Шкварка выносит воздушку и собирается идти на Выставку, но я двигаю в сторону парка:

— Идем. Есть идея получше.

Возле мусорников бабушка Вовы Шмата вечно высыпает куски засохшего хлеба — для птиц. Я поднимаю несколько и кладу в карман. Шкварка с недоумением наблюдает за этим, но молчит. Пытается сообразить. Тут любой догадался бы, у кого есть мозги, но Шкварка к таковым не относится.

Мы спускаемся к озерам по короткой крутой тропинке, которая зимой раскатывается множеством санок в чистый лед. В детстве мы называли ее Кумпол.

Первое озеро. По аллеям вокруг бродят мамаши с детьми, скрипят колеса колясок. Лавочки засижены старушками, кое-где в камышах стоят рыбаки.

Я иду к деревянной площадке, настеленной над бетонным колодцем, через который вода попадает в следующее озеро. Оттуда высматриваю уток. Их бурые тельца бороздят блестящее зеркало пруда, как радиоуправляемые модели.

Я швыряю в воду хлеб, и утки направляются ко мне, оставляя за собой следы дрожащей воды, как крохотные суденышки.

— Чувак… — говорит Шкварка, начиная понимать, что я задумал.

Утки уже совсем рядом. Клюют хлеб, крякают.

Я поднимаю ствол, прицеливаюсь и стреляю. Первая пуля уходит в воду, вторая прошибает утку. Та громко крякает, бьет по воде крылом, кружится, оставляя за собой маслянистый кровавый след. Вода подо мной падает в черноту с монотонным гулом.

На берегу кричит девочка. Ее хватает за плечи мама и заставляет отвернуться. Смотрит на меня так, будто надеется, что гнилые доски подо мной сейчас проломятся и меня вместе с потоком воды унесет в темноту.

Я и сам не против.

Снова поднимаю ствол, но Шкварка хватает меня за руку:

— Перестань, чувак! Чего ты херню творишь!

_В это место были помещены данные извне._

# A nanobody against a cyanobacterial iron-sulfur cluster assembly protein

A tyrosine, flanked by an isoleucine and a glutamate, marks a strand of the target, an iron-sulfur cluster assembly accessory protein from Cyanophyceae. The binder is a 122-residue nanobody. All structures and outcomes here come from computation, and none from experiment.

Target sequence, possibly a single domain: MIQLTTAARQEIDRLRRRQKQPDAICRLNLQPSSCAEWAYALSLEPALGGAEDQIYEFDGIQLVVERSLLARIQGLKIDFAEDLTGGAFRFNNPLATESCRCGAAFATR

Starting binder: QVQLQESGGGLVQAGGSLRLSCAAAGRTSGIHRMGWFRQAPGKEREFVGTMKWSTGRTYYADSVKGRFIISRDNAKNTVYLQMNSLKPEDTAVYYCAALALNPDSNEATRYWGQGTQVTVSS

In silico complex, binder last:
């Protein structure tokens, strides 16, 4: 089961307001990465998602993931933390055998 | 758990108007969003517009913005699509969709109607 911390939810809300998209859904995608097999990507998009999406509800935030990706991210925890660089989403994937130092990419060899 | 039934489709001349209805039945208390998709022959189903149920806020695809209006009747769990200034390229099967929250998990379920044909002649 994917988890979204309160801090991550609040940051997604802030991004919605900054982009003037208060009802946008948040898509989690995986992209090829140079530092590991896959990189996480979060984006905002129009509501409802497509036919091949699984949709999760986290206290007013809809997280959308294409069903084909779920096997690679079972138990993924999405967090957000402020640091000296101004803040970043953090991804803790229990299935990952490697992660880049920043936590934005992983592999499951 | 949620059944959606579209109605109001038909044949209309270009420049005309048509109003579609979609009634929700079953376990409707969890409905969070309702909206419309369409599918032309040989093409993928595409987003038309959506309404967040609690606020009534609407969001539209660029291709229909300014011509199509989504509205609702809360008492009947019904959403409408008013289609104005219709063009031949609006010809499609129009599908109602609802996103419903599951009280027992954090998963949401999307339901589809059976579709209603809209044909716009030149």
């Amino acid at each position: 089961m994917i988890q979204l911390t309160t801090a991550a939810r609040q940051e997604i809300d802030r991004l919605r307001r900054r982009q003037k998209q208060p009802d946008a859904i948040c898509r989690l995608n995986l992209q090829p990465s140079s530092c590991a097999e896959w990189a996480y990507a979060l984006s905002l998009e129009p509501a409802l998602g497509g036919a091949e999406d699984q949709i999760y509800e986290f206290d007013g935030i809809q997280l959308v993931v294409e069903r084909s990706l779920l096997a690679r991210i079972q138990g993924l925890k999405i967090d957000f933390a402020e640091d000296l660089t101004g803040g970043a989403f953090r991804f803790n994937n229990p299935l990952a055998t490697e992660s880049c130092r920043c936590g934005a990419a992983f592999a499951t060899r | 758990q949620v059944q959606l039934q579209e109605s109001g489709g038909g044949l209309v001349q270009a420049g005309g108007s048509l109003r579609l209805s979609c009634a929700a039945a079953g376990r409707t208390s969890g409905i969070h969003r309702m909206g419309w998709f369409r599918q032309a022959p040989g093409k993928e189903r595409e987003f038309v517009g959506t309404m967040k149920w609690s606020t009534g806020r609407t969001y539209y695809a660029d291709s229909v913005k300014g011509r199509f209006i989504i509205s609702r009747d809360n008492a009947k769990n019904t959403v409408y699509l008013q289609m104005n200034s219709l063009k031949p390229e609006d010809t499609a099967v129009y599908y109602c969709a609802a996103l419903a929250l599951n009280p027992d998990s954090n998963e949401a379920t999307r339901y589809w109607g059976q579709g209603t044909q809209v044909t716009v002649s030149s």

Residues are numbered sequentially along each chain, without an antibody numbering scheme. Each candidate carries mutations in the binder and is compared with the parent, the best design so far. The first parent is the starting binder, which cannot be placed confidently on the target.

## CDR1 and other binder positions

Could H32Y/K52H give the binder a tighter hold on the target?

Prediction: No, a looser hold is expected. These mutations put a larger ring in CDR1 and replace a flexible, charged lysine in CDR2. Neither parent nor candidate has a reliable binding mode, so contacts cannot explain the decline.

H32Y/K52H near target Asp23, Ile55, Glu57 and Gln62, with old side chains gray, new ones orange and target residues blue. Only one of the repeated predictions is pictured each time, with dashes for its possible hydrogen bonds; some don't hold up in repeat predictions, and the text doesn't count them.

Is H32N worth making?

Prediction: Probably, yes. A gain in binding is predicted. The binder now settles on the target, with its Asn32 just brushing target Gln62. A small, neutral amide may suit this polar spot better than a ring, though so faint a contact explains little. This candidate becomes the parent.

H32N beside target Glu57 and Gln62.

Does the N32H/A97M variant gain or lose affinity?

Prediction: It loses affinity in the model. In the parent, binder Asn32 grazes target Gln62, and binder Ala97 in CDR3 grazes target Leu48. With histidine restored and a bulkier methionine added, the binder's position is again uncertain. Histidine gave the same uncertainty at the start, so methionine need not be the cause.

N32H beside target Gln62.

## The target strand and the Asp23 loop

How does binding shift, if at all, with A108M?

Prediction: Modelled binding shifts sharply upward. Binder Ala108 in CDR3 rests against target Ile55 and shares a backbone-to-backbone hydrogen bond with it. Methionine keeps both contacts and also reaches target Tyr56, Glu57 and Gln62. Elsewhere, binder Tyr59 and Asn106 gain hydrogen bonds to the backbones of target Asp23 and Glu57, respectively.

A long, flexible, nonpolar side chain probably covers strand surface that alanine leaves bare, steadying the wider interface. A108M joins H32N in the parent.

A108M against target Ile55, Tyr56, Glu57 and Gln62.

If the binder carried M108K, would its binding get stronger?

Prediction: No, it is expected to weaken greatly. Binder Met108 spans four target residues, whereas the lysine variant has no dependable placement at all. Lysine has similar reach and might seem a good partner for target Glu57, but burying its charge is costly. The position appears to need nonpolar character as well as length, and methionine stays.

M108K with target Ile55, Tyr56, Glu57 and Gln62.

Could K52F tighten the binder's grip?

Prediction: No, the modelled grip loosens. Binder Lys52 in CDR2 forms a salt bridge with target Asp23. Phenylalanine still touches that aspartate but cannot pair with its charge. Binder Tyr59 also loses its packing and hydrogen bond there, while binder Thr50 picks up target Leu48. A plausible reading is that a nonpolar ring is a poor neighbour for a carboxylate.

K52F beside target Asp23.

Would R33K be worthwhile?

Я оборачиваюсь и бью его в нос. Потом хватаю за плечи, подсекаю, швыряю на доски. Представляю, что я на татами.

Шкварка орет, схватившись за сломанный нос.

— Не говори мне, чтоб я перестал! — ору я ему и швыряю в воду пистолет. Переступаю через Шкварку, иду в лес, обхватываю голову руками и бормочу: — Не говори… Не говори мне, чтоб я перестал…


Мама в последнее время немного пришла в себя. Ест, спит, смотрит телевизор. Хотя насчет телевизора не уверен — судя по взгляду, она, скорее, смотрит сквозь него. Куда-то еще.